-- Work item --
Your answer should consist only of the lines below from the one with "# Nanobody variants" through the one with "The first trial", copied exactly.
* * * *
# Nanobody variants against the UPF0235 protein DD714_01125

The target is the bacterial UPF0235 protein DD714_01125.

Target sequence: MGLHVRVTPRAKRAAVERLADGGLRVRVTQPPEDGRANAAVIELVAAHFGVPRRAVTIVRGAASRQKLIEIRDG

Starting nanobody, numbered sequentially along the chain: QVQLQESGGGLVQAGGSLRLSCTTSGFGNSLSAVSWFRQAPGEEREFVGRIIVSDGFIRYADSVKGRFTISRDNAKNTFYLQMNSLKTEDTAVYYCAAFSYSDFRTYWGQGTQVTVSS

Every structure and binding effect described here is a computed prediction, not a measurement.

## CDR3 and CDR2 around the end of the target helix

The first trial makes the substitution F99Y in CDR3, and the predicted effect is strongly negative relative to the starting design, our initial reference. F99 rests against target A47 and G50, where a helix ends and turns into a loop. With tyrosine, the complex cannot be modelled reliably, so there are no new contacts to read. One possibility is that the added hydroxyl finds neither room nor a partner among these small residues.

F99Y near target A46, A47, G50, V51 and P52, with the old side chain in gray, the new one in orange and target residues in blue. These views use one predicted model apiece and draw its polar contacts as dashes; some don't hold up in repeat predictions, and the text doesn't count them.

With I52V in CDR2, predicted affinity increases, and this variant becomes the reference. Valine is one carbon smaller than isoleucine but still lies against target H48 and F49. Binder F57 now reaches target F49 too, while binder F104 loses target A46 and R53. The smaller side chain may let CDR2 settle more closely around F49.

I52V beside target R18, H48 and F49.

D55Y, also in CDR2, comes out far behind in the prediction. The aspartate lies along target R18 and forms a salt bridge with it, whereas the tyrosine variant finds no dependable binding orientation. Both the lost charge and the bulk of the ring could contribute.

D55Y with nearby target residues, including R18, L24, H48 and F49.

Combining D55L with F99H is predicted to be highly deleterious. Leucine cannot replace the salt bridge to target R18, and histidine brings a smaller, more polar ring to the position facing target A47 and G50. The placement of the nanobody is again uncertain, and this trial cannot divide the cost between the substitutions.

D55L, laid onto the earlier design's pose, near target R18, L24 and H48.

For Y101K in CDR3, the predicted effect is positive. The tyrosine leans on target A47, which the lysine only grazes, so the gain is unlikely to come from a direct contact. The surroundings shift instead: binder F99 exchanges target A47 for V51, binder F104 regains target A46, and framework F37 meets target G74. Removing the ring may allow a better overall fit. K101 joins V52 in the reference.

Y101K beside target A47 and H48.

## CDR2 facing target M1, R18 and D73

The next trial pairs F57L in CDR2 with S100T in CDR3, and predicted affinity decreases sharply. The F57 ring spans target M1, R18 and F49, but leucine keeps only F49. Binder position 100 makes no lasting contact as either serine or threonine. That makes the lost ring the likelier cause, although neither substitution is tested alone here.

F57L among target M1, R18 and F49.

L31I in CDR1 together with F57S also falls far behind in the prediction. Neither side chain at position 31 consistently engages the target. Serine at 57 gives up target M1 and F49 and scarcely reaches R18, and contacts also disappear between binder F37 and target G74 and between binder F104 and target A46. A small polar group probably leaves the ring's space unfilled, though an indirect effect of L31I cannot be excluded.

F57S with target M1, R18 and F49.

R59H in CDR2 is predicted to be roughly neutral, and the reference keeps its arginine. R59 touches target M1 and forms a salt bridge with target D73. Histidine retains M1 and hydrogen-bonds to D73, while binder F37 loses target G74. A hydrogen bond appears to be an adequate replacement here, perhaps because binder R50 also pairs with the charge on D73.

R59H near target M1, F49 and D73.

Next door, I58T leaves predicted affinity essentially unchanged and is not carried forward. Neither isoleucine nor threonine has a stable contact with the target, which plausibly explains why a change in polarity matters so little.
* * * *
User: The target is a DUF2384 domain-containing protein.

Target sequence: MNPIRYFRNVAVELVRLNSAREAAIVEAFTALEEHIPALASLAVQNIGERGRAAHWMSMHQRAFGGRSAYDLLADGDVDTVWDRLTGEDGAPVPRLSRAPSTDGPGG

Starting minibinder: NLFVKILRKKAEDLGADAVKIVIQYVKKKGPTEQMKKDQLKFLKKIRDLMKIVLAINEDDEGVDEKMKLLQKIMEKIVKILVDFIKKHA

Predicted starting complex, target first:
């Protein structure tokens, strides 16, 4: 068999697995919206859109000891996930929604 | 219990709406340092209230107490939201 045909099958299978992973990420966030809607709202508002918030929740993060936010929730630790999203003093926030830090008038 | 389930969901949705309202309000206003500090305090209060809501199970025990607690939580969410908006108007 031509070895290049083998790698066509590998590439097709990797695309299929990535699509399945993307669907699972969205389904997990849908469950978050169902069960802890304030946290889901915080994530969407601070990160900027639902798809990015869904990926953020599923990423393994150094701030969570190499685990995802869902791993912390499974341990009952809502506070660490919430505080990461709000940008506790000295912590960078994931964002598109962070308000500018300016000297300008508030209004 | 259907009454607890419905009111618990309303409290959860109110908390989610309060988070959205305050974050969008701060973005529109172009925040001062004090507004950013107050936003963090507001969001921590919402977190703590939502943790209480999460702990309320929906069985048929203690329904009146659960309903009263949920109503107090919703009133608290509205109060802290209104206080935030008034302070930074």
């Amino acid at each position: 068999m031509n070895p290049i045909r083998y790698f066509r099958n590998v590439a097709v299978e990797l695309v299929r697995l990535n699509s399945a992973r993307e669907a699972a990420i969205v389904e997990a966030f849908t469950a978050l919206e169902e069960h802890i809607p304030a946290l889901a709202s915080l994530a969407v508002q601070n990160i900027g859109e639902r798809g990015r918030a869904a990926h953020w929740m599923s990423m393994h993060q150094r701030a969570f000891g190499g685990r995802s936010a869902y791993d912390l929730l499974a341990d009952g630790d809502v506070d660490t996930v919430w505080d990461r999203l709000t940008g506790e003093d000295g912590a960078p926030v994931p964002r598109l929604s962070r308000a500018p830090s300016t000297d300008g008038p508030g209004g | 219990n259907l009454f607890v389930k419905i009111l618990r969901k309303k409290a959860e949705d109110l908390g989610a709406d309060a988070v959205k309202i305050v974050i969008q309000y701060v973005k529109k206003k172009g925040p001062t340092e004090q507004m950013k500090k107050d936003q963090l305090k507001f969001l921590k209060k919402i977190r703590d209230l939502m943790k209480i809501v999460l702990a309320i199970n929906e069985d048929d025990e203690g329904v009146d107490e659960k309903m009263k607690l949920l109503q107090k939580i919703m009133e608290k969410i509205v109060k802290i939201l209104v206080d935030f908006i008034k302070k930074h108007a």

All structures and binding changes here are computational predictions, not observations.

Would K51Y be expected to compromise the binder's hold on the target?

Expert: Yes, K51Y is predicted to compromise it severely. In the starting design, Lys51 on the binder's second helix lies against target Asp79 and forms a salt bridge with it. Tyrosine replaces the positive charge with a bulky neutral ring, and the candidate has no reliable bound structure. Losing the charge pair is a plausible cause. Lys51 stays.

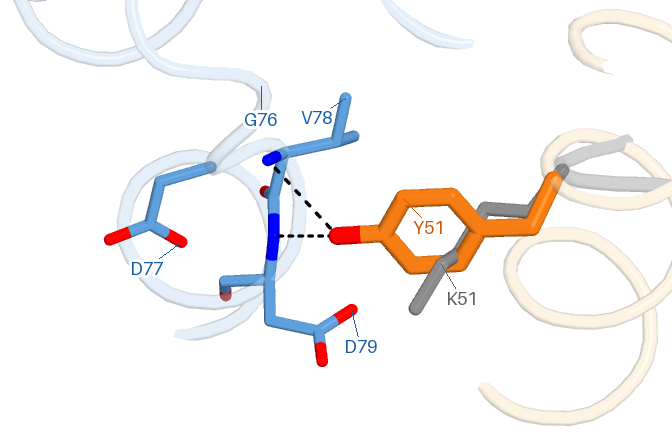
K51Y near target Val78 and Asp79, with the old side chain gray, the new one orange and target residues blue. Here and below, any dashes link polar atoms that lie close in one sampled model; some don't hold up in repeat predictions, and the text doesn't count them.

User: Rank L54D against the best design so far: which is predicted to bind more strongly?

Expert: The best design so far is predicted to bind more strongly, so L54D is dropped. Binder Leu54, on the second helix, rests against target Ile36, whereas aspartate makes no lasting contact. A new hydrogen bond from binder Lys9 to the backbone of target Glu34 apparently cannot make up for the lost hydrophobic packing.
* * * *
-- Answer below --
# Nanobody variants against the UPF0235 protein DD714_01125

The target is the bacterial UPF0235 protein DD714_01125.

Target sequence: MGLHVRVTPRAKRAAVERLADGGLRVRVTQPPEDGRANAAVIELVAAHFGVPRRAVTIVRGAASRQKLIEIRDG

Starting nanobody, numbered sequentially along the chain: QVQLQESGGGLVQAGGSLRLSCTTSGFGNSLSAVSWFRQAPGEEREFVGRIIVSDGFIRYADSVKGRFTISRDNAKNTFYLQMNSLKTEDTAVYYCAAFSYSDFRTYWGQGTQVTVSS

Every structure and binding effect described here is a computed prediction, not a measurement.

## CDR3 and CDR2 around the end of the target helix

The first trial makes the substitution F99Y in CDR3, and the predicted effect is strongly negative relative to the starting design, our initial reference. F99 rests against target A47 and G50, where a helix ends and turns into a loop. With tyrosine, the complex cannot be modelled reliably, so there are no new contacts to read. One possibility is that the added hydroxyl finds neither room nor a partner among these small residues.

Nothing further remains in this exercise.